Task statement: Write out the whole listing again, exactly.

Materials provided:
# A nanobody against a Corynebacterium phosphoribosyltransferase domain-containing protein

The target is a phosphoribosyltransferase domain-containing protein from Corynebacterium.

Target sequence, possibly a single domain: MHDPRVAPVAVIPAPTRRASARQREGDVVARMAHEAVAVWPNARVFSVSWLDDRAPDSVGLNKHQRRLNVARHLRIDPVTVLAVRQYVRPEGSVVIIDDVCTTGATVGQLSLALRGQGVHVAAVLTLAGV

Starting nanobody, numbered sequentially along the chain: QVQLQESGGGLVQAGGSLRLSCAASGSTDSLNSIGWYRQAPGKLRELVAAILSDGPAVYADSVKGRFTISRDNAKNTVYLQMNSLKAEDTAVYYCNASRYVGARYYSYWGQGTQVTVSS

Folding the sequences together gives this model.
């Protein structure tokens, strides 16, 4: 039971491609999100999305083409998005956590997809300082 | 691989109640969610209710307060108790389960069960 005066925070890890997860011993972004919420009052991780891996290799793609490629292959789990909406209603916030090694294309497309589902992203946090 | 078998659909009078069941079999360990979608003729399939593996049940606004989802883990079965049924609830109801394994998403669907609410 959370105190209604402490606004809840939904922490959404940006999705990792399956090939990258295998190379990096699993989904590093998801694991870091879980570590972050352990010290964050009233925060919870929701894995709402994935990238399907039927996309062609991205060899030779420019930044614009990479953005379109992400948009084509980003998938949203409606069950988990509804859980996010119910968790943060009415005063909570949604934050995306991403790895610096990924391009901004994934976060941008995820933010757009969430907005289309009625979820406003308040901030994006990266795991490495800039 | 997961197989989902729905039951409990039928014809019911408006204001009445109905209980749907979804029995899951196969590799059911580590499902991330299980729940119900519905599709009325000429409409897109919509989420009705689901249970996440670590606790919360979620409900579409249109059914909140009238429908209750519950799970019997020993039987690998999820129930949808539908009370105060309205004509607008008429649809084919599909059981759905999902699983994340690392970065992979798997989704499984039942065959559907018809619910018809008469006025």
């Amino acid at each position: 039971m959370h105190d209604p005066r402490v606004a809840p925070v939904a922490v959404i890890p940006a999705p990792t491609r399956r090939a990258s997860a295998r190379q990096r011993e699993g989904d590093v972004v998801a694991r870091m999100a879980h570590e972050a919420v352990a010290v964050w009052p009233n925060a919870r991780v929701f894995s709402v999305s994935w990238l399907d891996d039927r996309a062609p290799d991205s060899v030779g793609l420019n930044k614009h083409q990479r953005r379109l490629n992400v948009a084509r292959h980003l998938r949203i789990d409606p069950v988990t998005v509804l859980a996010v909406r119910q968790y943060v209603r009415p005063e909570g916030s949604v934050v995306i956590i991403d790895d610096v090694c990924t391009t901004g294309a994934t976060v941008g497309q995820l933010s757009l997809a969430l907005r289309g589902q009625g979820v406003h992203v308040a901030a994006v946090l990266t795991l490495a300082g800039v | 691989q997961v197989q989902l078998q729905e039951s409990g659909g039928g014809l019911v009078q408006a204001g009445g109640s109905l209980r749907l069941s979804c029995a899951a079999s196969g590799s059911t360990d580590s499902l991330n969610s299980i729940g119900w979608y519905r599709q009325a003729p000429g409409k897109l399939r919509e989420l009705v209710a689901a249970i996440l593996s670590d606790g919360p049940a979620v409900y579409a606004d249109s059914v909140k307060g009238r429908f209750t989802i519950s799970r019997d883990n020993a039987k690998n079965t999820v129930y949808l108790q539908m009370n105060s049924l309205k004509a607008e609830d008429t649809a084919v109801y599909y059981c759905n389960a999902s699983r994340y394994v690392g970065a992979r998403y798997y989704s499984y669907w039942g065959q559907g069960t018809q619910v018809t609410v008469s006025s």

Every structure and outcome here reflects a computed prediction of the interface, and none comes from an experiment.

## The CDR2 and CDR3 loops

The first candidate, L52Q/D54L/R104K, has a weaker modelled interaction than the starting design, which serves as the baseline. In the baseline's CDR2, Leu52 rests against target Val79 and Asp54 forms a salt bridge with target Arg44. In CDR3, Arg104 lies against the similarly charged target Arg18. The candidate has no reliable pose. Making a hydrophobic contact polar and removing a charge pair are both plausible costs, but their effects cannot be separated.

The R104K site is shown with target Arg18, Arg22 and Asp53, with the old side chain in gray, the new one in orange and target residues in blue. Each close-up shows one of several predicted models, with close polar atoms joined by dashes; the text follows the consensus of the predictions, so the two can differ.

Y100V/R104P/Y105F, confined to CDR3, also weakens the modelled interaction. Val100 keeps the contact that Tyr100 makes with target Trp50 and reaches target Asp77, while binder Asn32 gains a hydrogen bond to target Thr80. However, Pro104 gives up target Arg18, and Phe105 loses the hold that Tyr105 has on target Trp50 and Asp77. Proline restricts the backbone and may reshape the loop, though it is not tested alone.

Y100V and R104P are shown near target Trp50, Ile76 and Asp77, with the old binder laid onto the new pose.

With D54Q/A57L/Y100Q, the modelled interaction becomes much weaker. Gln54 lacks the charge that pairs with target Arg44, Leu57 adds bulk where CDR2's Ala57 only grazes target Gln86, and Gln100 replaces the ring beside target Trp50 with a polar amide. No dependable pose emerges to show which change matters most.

Response for this exercise:
# A nanobody against a Corynebacterium phosphoribosyltransferase domain-containing protein

The target is a phosphoribosyltransferase domain-containing protein from Corynebacterium.

Target sequence, possibly a single domain: MHDPRVAPVAVIPAPTRRASARQREGDVVARMAHEAVAVWPNARVFSVSWLDDRAPDSVGLNKHQRRLNVARHLRIDPVTVLAVRQYVRPEGSVVIIDDVCTTGATVGQLSLALRGQGVHVAAVLTLAGV

Starting nanobody, numbered sequentially along the chain: QVQLQESGGGLVQAGGSLRLSCAASGSTDSLNSIGWYRQAPGKLRELVAAILSDGPAVYADSVKGRFTISRDNAKNTVYLQMNSLKAEDTAVYYCNASRYVGARYYSYWGQGTQVTVSS

Folding the sequences together gives this model.
């Protein structure tokens, strides 16, 4: 039971491609999100999305083409998005956590997809300082 | 691989109640969610209710307060108790389960069960 005066925070890890997860011993972004919420009052991780891996290799793609490629292959789990909406209603916030090694294309497309589902992203946090 | 078998659909009078069941079999360990979608003729399939593996049940606004989802883990079965049924609830109801394994998403669907609410 959370105190209604402490606004809840939904922490959404940006999705990792399956090939990258295998190379990096699993989904590093998801694991870091879980570590972050352990010290964050009233925060919870929701894995709402994935990238399907039927996309062609991205060899030779420019930044614009990479953005379109992400948009084509980003998938949203409606069950988990509804859980996010119910968790943060009415005063909570949604934050995306991403790895610096990924391009901004994934976060941008995820933010757009969430907005289309009625979820406003308040901030994006990266795991490495800039 | 997961197989989902729905039951409990039928014809019911408006204001009445109905209980749907979804029995899951196969590799059911580590499902991330299980729940119900519905599709009325000429409409897109919509989420009705689901249970996440670590606790919360979620409900579409249109059914909140009238429908209750519950799970019997020993039987690998999820129930949808539908009370105060309205004509607008008429649809084919599909059981759905999902699983994340690392970065992979798997989704499984039942065959559907018809619910018809008469006025």
């Amino acid at each position: 039971m959370h105190d209604p005066r402490v606004a809840p925070v939904a922490v959404i890890p940006a999705p990792t491609r399956r090939a990258s997860a295998r190379q990096r011993e699993g989904d590093v972004v998801a694991r870091m999100a879980h570590e972050a919420v352990a010290v964050w009052p009233n925060a919870r991780v929701f894995s709402v999305s994935w990238l399907d891996d039927r996309a062609p290799d991205s060899v030779g793609l420019n930044k614009h083409q990479r953005r379109l490629n992400v948009a084509r292959h980003l998938r949203i789990d409606p069950v988990t998005v509804l859980a996010v909406r119910q968790y943060v209603r009415p005063e909570g916030s949604v934050v995306i956590i991403d790895d610096v090694c990924t391009t901004g294309a994934t976060v941008g497309q995820l933010s757009l997809a969430l907005r289309g589902q009625g979820v406003h992203v308040a901030a994006v946090l990266t795991l490495a300082g800039v | 691989q997961v197989q989902l078998q729905e039951s409990g659909g039928g014809l019911v009078q408006a204001g009445g109640s109905l209980r749907l069941s979804c029995a899951a079999s196969g590799s059911t360990d580590s499902l991330n969610s299980i729940g119900w979608y519905r599709q009325a003729p000429g409409k897109l399939r919509e989420l009705v209710a689901a249970i996440l593996s670590d606790g919360p049940a979620v409900y579409a606004d249109s059914v909140k307060g009238r429908f209750t989802i519950s799970r019997d883990n020993a039987k690998n079965t999820v129930y949808l108790q539908m009370n105060s049924l309205k004509a607008e609830d008429t649809a084919v109801y599909y059981c759905n389960a999902s699983r994340y394994v690392g970065a992979r998403y798997y989704s499984y669907w039942g065959q559907g069960t018809q619910v018809t609410v008469s006025s």

Every structure and outcome here reflects a computed prediction of the interface, and none comes from an experiment.

## The CDR2 and CDR3 loops

The first candidate, L52Q/D54L/R104K, has a weaker modelled interaction than the starting design, which serves as the baseline. In the baseline's CDR2, Leu52 rests against target Val79 and Asp54 forms a salt bridge with target Arg44. In CDR3, Arg104 lies against the similarly charged target Arg18. The candidate has no reliable pose. Making a hydrophobic contact polar and removing a charge pair are both plausible costs, but their effects cannot be separated.

The R104K site is shown with target Arg18, Arg22 and Asp53, with the old side chain in gray, the new one in orange and target residues in blue. Each close-up shows one of several predicted models, with close polar atoms joined by dashes; the text follows the consensus of the predictions, so the two can differ.

Y100V/R104P/Y105F, confined to CDR3, also weakens the modelled interaction. Val100 keeps the contact that Tyr100 makes with target Trp50 and reaches target Asp77, while binder Asn32 gains a hydrogen bond to target Thr80. However, Pro104 gives up target Arg18, and Phe105 loses the hold that Tyr105 has on target Trp50 and Asp77. Proline restricts the backbone and may reshape the loop, though it is not tested alone.

Y100V and R104P are shown near target Trp50, Ile76 and Asp77, with the old binder laid onto the new pose.

With D54Q/A57L/Y100Q, the modelled interaction becomes much weaker. Gln54 lacks the charge that pairs with target Arg44, Leu57 adds bulk where CDR2's Ala57 only grazes target Gln86, and Gln100 replaces the ring beside target Trp50 with a polar amide. No dependable pose emerges to show which change matters most.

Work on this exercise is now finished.